Suite de l’attentat à la bombe : les excuses de Worcester étaient réelles – notre réconciliation ne l’est pas

MSN - 20/02
Trente ans après un attentat visant à tuer des Noirs, l'Afrique du Sud peine toujours à décider qui devra supporter le prix de la réconciliation.

La veille de Noël 1996, une bombe a explosé dans un magasin Shoprite à Worcester. Quatre personnes ont été tuées, dont deux enfants, et des dizaines ont été blessées.

L'attaque était délibérée. Il a été conçu pour tuer les acheteurs noirs et métis. Elle a été menée par quatre jeunes hommes façonnés par l’extrémisme d’extrême droite et une théologie déformée qui qualifie la démocratie de trahison et les personnes de couleur d’ennemis.

Pour le pays, c’est devenu une nouvelle entrée dans les archives violentes des années 1990.

Pour les survivants, cela n’est jamais devenu une histoire.

Cette année marque le 30e anniversaire de cette explosion.

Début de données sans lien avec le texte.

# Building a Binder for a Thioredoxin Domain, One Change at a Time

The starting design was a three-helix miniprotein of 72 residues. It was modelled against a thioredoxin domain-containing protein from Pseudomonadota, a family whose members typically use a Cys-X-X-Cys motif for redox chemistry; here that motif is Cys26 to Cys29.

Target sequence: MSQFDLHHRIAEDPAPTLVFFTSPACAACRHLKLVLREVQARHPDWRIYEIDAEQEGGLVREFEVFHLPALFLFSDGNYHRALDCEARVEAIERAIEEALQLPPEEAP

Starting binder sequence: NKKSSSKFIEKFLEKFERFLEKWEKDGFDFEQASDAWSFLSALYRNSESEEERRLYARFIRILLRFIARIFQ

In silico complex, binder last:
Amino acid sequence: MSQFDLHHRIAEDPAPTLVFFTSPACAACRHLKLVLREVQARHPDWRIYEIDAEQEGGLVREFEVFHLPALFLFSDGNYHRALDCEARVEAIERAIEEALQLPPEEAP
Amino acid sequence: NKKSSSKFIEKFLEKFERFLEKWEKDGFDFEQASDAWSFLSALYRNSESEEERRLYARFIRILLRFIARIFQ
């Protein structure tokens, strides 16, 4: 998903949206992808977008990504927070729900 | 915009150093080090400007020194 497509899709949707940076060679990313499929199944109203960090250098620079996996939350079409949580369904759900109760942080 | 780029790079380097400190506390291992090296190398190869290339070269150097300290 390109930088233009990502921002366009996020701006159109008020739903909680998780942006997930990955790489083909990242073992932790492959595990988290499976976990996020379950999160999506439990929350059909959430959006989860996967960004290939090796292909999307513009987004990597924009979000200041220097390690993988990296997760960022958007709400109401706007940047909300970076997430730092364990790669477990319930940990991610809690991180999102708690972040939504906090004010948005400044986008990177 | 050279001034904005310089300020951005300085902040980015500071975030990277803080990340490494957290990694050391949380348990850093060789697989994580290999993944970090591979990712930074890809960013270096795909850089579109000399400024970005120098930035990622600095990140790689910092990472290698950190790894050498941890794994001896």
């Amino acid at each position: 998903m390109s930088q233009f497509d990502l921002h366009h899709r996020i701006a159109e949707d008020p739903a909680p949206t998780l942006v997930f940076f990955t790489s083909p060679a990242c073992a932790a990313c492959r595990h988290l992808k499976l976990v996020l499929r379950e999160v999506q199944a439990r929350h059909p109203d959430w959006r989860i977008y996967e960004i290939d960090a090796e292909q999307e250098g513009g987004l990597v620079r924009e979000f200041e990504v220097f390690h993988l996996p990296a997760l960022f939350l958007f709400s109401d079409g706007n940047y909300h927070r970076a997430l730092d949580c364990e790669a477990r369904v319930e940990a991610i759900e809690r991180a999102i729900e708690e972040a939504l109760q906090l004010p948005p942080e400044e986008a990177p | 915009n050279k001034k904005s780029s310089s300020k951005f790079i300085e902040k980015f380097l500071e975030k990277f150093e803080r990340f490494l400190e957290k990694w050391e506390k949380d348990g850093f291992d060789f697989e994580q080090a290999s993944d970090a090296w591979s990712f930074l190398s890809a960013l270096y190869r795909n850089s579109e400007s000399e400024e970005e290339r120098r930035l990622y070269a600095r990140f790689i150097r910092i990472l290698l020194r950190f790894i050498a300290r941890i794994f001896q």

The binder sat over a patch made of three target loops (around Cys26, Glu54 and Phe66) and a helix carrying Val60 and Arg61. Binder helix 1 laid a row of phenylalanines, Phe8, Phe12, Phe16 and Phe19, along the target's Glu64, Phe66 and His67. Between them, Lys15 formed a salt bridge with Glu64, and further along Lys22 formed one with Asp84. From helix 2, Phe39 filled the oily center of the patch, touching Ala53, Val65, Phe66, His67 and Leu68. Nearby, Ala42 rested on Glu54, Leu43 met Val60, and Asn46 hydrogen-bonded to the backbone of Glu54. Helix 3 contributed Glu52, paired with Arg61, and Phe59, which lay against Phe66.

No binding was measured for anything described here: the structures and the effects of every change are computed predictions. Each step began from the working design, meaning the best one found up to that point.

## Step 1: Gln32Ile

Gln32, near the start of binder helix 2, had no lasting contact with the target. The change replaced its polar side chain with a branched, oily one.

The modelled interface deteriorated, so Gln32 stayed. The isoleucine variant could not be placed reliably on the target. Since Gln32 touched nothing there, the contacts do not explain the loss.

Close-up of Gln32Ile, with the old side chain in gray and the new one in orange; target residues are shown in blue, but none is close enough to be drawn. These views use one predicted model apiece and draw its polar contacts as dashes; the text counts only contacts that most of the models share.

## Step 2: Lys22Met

Des années plus tard, l'un des auteurs, Stefaans Coetzee, a demandé depuis la prison de rencontrer les victimes.

La plupart ont refusé.

Une personne a dit oui.

Olga Macingwane, blessée dans l'explosion, a accepté de le rencontrer dans un établissement correctionnel de Pretoria. Cette décision a modifié la trajectoire morale d’une ville.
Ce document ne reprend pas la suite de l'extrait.